Accurate dried blood spots collection in the community using non-medically trained personnel could support scaling up routine viral load testing in resource limited settings.

Regular plasma HIV-RNA testing for persons living with HIV on antiretroviral therapy (ART) is now the global standard, but as many as 60% of persons in Africa today on ART do not have access to standard laboratory HIV-RNA assays. As a result, patients in Zambia often receive treatment without any means of determining true virologic failure, which poses a risk of premature switch of ART regimens and widespread HIV drug resistance. Dry blood spots (DBS) on the other hand require unskilled personnel and less complex storage supply chain so are ideal to capture viral-load results from HIV patients outside clinic settings. We assess collection of DBS in the community using non-medically trained personnel (NMP) and documented challenges.

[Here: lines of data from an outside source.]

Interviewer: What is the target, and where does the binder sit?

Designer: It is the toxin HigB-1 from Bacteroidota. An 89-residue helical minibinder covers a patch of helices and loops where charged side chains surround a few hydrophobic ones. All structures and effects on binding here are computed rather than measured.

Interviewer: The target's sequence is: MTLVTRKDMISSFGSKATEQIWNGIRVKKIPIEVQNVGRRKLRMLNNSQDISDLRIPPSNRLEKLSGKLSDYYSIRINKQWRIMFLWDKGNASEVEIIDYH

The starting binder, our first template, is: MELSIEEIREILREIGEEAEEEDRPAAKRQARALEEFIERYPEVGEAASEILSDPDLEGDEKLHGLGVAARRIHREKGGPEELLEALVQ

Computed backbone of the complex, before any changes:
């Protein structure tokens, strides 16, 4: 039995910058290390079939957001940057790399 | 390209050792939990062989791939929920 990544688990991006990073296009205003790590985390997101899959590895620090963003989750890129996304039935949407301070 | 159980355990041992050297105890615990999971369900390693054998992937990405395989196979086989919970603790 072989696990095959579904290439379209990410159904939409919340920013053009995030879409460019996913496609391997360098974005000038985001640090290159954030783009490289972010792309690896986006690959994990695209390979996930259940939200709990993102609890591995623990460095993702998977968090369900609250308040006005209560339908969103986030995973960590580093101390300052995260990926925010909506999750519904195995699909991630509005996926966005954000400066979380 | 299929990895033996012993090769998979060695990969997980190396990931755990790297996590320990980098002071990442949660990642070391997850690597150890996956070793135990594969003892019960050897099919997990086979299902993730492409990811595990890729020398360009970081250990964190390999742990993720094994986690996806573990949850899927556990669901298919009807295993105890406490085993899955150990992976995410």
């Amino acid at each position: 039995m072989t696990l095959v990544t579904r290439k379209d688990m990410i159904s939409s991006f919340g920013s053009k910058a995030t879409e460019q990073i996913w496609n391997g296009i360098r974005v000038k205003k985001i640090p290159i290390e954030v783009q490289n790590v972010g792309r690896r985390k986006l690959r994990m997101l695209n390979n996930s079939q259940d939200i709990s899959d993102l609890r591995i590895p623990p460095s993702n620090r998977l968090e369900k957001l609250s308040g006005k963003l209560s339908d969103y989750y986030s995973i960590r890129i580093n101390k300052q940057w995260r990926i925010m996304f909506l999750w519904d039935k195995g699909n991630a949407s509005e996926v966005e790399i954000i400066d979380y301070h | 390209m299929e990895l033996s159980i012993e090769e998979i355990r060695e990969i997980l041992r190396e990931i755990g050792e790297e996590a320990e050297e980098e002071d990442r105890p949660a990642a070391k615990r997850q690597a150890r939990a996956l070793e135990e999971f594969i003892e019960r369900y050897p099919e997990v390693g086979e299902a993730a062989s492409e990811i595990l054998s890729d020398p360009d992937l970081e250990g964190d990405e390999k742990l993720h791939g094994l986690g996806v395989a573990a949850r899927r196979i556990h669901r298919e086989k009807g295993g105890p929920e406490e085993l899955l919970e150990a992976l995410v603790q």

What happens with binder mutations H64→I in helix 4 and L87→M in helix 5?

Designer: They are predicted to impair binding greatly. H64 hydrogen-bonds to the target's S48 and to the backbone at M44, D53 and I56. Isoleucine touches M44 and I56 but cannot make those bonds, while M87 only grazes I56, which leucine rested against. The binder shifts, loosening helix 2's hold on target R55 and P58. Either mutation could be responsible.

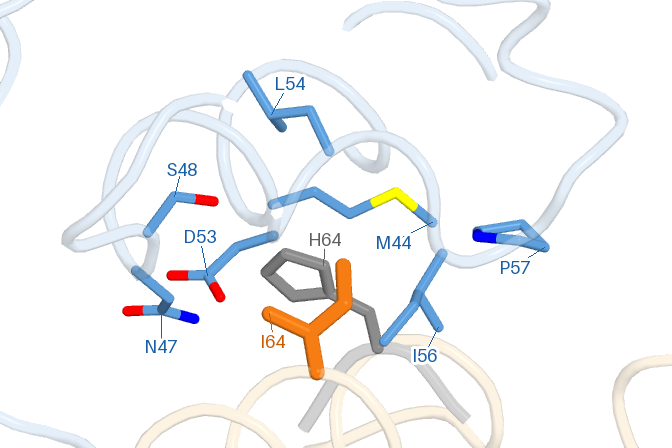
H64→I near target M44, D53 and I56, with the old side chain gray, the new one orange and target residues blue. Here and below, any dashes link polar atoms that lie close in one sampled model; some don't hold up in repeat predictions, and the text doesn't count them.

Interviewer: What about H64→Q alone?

We trained 23 NMP to collect DBS from lost to follow-up (LTFU) patients in 4 rural and urban Zambian districts. We developed a phlebotomy box to transport DBS without contamination at ambient temperature and concomitant training and standard operating procedures. We evaluated this through field observations, bi-weekly meetings, reports, and staff meetings. The laboratory assessed DBS quality for testing validity. We attempted to collect DBS from 357 participants in the community. Though individual reasons for refusal from the remaining 37% were not collected, NMPs reported privacy concerns, awkward box-size which drew attention in the community and fears of undisclosed uses of samples related to witchcraft and circulating narratives about past research. Successful DBS collection was not associated with patient gender, age, time on ART, enrolment CD4, facility. DBS viral-load collection by NMP is feasible in Zambia. Our training approach and assessments of NMP not part of the health system can be extended to patients by giving them more responsibility to manage their own differentiated care groups. Concerted efforts that compare collection of DBS by NMP to those collected by skilled-medical personnel are needed.